— Ты будешь жить, скоро всё закончится, ты женишься на самой красивой девушке города, и я приеду на твою свадьбу и буду плясать джигу на столе, а потом под столом и вообще, где придётся. А потом у вас родятся детки, и мы будем их крестить, а на крестинах я спляшу чарльстон, хочешь?
— Хочу…
И мы молились уже вместе. Как тогда не лопнуло моё сердце, не знаю… От любви, от жалости, от безнадёжности той ситуации. Вера в хороший исход уже еле теплилась, добиваемая врачебными вердиктами.
А через четыре года Андрей женился. На очень красивой, замечательной девушке. На его свадьбе рыдало десятка два безутешных красавиц. Я не рыдала, я была счастлива за него. Как только Андрей ожил, чувство моё улетучилось и больше не терзало моё сердце. Остались дружба и привязанность, на долгие-долгие годы. И только тогда я поняла, зачем и для чего мне была послана эта несуразная любовь.
Молитесь о тех, кого вы любите, любовь творит чудеса. Великие чудеса. Она побеждает смерть. Извините за банальность. Но это так.
Я уж не знаю, с чем это связано, но тема похорон и кладбищ плотно вплетена в канву моей жизни с детских лет. Вот так сложилось. Причём, если моя церковная деятельность это ещё хоть как-то оправдывает, то почему в светской моей жизни меня не отпускают кладбища, я до сих пор понять не могу. Но, как говорится — что есть, то есть.
В далёком алтайском селе жила моя любимая бабушка — Клавдия Ивановна. Бабуля была верующая и очень почитающая традиции, от коих не отступала никогда. Она была одной из «читалок», как их назы- j вали в деревне. Из-за отсутствия священника таких вот религиозно-подкованных бабушек приглашали читать канон и Псалтирь по усопшим в советские безбожные времена.
И вот первое, что мы с бабулей делали, когда я приезжала летом, это шли делать генеральную уборку на кладбище, где похоронен мой дед Иван, прабабушка Ульяна и бабушкин сынок Саша, умерший во младенчестве.

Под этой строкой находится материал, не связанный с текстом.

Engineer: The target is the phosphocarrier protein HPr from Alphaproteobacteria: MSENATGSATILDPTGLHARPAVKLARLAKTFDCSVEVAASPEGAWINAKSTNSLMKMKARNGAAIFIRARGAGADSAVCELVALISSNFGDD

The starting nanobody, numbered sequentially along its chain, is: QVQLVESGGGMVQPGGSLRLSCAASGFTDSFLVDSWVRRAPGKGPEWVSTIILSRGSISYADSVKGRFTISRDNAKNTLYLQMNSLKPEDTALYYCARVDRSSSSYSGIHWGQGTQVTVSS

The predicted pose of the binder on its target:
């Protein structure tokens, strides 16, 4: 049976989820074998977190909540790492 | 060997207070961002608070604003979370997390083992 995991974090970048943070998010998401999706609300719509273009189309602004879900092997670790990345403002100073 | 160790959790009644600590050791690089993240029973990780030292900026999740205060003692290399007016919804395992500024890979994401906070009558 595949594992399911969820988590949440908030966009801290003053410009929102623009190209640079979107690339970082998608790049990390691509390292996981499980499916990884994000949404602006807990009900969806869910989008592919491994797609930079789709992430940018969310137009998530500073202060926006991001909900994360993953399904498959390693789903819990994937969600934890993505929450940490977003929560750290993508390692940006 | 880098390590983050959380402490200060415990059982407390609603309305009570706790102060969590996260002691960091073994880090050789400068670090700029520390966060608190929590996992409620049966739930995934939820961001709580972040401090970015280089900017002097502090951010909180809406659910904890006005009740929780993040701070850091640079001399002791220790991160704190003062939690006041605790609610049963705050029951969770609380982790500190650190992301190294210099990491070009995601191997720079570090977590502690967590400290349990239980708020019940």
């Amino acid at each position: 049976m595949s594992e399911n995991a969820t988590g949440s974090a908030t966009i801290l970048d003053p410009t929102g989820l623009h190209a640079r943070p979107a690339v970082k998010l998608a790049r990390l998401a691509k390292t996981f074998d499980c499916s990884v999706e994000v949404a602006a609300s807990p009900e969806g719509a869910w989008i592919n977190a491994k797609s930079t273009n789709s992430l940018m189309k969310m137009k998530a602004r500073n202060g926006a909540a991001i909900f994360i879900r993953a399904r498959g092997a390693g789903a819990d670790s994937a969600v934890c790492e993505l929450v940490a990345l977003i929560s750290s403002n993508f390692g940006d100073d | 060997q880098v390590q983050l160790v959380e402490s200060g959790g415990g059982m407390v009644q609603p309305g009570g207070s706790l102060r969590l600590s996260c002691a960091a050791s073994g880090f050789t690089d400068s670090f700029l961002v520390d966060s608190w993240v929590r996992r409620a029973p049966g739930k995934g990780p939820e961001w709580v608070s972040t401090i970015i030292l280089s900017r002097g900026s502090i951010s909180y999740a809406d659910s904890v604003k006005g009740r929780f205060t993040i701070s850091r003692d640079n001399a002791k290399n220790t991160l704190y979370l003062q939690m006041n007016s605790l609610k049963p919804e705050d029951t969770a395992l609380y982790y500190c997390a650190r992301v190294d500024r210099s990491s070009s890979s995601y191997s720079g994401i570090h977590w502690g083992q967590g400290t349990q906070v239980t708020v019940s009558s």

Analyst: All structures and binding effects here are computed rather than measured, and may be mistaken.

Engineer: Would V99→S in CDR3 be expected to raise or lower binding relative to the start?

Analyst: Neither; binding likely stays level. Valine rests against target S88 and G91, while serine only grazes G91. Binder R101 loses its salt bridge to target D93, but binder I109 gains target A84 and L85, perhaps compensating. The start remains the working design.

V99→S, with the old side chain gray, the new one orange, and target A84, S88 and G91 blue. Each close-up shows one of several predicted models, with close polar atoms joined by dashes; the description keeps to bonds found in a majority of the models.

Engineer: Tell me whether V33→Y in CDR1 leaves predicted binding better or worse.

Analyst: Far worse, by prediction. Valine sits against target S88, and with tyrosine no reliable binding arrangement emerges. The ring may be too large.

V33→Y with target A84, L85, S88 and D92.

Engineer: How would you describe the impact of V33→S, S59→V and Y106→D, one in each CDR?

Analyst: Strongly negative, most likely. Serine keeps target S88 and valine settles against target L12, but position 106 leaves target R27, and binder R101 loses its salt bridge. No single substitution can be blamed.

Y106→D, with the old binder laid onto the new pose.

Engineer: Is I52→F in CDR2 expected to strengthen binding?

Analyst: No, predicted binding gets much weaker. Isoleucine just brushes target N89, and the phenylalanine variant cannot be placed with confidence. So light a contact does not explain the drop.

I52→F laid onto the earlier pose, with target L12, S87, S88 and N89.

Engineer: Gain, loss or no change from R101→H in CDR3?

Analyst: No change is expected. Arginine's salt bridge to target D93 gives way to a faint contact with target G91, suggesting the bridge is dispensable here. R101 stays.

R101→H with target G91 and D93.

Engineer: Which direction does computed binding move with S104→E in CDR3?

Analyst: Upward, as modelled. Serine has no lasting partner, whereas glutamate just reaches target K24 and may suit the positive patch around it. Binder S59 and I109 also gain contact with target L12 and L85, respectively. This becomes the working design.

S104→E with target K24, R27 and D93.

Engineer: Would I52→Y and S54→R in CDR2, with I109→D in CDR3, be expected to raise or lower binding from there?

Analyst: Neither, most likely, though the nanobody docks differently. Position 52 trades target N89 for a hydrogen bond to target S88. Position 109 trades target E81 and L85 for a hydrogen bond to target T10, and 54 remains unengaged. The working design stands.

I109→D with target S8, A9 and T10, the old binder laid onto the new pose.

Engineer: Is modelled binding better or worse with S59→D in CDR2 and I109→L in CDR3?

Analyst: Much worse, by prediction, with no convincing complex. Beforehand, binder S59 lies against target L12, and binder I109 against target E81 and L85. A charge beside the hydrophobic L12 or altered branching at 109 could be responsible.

Дело осложнялось тем, что за несколько десятилетий умерших родственников поднакопилось, и все их могилы обнесли длиннющим заборищем из штакетника, что сильно меня огорчало, потому что ленива я была всегда, а ошкуривать и окрашивать этот пантеон нужно было, как минимум, часов шесть, не меньше.
Шли, как говорится, годы, и из ленивой девочки я превратилась в не менее ленивую молодую женщину. Совесть, правда, меня не покинула (мама и бабушка трудились над этим непрестанно различными способами) и поэтому по приезду в Новичиху я уже без всяких слов и просьб молча собирала в котомку кисточки, нитрокраску и наждачку и, проклиная судьбу, тащилась на кладбище.